» The task
Only the lines running from the line with "Tyrosine 56 to aspartate, with" to the end of the listing below should be copied, exactly, without pictures.

=== Begin Enclosure ===

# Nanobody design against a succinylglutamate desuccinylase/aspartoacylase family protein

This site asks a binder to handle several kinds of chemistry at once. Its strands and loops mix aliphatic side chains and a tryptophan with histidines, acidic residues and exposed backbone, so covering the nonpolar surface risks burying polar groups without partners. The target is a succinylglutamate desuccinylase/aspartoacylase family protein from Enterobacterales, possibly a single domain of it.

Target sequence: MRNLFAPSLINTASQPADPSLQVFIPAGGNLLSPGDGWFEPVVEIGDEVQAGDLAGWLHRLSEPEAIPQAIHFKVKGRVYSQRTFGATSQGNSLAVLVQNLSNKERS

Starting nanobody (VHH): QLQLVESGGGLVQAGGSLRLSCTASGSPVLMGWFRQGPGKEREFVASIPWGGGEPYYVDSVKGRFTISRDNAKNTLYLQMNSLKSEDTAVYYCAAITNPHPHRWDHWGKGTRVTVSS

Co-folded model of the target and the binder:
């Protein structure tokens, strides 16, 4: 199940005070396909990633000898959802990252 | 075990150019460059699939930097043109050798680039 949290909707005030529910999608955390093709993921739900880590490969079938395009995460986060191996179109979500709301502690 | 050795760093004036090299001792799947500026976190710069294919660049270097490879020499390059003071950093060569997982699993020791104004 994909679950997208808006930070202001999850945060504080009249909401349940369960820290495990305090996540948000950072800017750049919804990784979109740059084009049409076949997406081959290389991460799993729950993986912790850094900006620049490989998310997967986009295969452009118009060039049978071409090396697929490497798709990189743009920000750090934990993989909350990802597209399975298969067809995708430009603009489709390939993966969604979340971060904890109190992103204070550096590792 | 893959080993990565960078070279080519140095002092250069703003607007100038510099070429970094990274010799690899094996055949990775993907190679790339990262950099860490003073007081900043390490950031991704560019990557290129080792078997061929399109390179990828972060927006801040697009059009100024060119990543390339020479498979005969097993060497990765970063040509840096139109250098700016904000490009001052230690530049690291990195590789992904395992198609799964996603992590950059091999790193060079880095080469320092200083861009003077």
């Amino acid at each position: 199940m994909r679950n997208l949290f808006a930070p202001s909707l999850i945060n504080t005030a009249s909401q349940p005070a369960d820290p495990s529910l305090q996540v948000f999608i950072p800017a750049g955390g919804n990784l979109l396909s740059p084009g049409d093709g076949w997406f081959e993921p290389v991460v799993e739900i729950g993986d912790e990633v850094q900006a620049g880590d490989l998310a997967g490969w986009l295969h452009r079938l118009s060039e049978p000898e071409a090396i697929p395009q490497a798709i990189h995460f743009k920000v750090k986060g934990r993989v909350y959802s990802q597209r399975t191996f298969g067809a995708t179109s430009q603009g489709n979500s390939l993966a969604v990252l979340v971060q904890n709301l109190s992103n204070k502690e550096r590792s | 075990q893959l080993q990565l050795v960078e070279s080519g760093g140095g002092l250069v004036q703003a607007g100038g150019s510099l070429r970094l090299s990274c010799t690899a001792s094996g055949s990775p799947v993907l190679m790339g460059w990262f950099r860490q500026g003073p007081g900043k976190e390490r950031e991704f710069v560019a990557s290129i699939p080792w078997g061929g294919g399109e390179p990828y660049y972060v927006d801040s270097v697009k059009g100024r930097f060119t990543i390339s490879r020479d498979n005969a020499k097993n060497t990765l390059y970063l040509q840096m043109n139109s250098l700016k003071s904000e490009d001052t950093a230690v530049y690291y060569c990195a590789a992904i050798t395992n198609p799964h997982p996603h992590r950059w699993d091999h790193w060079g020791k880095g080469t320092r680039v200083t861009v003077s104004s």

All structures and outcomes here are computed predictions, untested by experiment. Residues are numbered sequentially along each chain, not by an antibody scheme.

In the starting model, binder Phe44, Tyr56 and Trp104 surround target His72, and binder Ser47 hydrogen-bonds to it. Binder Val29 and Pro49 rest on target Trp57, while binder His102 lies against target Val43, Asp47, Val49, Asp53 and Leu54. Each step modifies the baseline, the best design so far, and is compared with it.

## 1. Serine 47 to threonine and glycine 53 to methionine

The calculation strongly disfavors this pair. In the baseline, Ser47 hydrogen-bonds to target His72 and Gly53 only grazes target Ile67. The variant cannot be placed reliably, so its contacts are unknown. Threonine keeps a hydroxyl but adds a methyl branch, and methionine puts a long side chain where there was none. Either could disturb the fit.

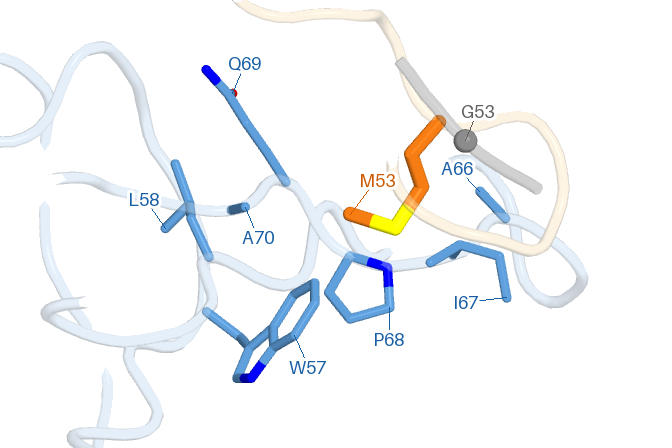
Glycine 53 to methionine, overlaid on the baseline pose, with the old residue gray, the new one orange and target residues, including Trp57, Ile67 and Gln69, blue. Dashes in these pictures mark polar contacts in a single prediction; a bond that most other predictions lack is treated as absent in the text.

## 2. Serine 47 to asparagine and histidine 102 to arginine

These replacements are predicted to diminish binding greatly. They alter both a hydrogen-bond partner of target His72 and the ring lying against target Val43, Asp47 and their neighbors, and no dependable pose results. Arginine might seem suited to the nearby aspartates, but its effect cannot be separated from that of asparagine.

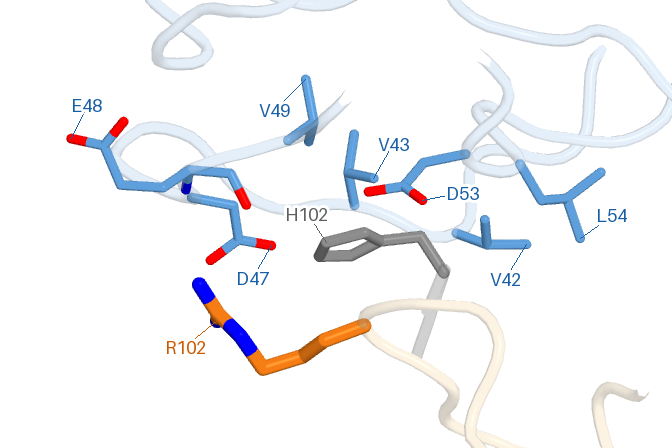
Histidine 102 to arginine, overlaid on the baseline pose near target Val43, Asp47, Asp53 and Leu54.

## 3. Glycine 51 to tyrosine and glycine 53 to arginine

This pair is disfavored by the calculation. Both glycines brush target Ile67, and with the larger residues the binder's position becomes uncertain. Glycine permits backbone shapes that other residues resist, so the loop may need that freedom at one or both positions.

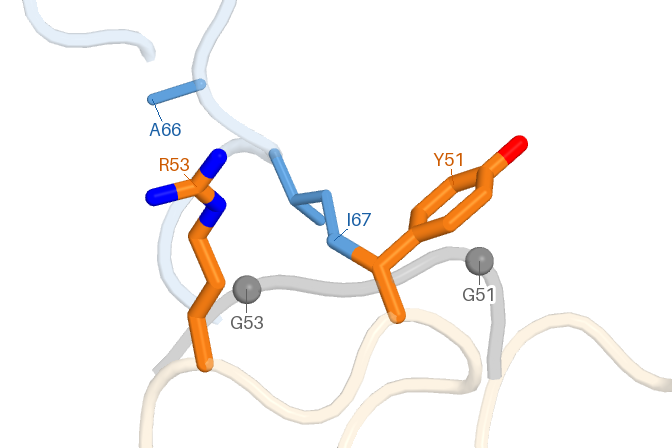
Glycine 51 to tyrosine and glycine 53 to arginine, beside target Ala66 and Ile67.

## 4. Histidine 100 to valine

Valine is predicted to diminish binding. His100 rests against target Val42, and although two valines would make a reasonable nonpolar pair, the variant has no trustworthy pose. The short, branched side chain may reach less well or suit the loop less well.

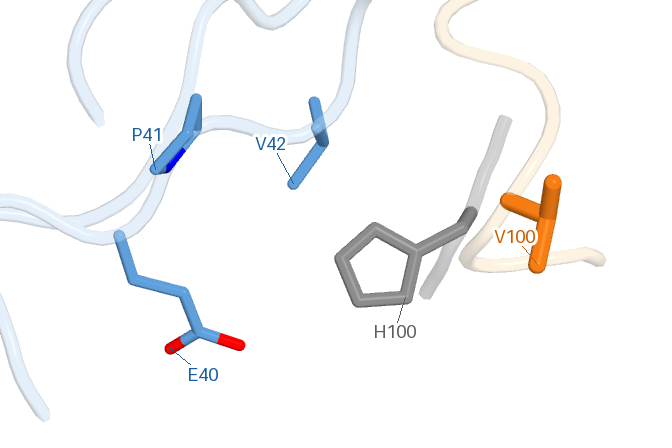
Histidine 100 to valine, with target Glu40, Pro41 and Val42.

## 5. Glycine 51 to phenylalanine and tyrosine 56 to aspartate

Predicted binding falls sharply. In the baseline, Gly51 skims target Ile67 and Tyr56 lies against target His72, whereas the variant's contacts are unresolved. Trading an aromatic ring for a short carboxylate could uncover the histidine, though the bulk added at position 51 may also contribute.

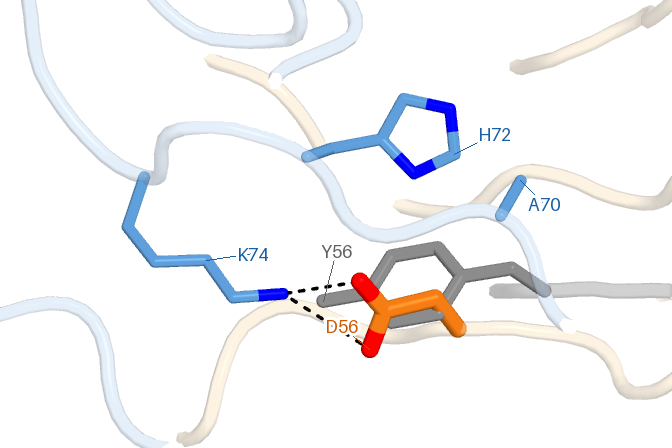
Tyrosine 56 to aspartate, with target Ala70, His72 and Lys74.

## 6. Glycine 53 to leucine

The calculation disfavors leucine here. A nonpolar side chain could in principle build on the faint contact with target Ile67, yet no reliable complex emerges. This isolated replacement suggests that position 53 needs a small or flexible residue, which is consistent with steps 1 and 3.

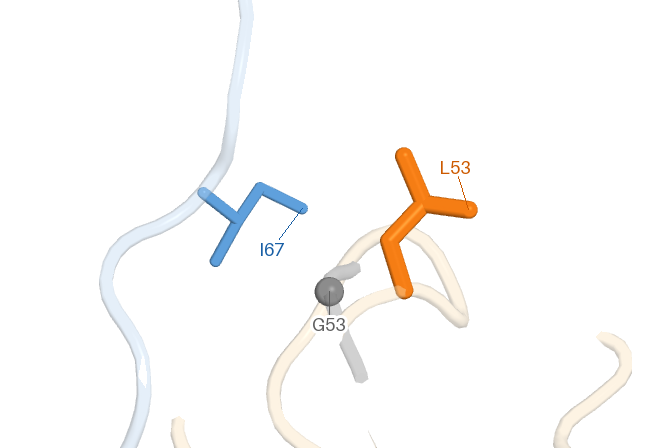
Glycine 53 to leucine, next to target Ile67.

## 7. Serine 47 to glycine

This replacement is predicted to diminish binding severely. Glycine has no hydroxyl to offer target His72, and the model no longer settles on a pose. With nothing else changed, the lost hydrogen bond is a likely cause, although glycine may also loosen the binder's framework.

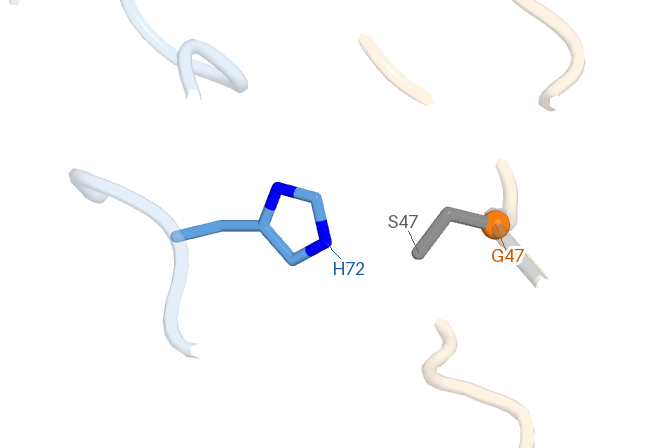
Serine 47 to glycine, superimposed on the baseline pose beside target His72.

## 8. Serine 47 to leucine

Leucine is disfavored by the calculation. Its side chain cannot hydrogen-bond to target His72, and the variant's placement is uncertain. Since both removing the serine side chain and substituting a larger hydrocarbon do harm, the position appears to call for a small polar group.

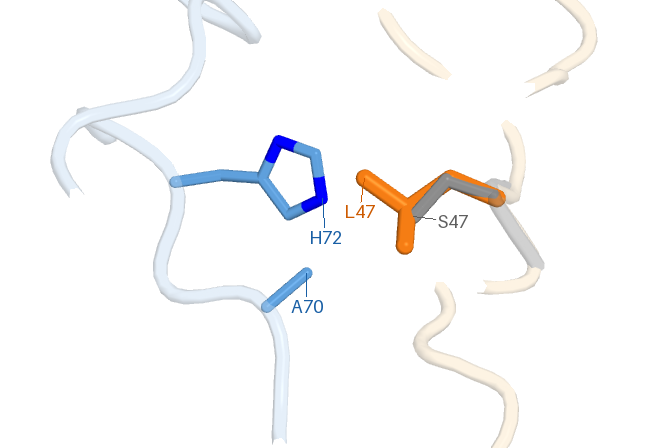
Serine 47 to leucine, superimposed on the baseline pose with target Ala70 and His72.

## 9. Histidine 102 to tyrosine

=== End Enclosure ===

» Output for this task
Tyrosine 56 to aspartate, with target Ala70, His72 and Lys74.

## 6. Glycine 53 to leucine

The calculation disfavors leucine here. A nonpolar side chain could in principle build on the faint contact with target Ile67, yet no reliable complex emerges. This isolated replacement suggests that position 53 needs a small or flexible residue, which is consistent with steps 1 and 3.

Glycine 53 to leucine, next to target Ile67.

## 7. Serine 47 to glycine

This replacement is predicted to diminish binding severely. Glycine has no hydroxyl to offer target His72, and the model no longer settles on a pose. With nothing else changed, the lost hydrogen bond is a likely cause, although glycine may also loosen the binder's framework.

Serine 47 to glycine, superimposed on the baseline pose beside target His72.

## 8. Serine 47 to leucine

Leucine is disfavored by the calculation. Its side chain cannot hydrogen-bond to target His72, and the variant's placement is uncertain. Since both removing the serine side chain and substituting a larger hydrocarbon do harm, the position appears to call for a small polar group.

Serine 47 to leucine, superimposed on the baseline pose with target Ala70 and His72.

## 9. Histidine 102 to tyrosine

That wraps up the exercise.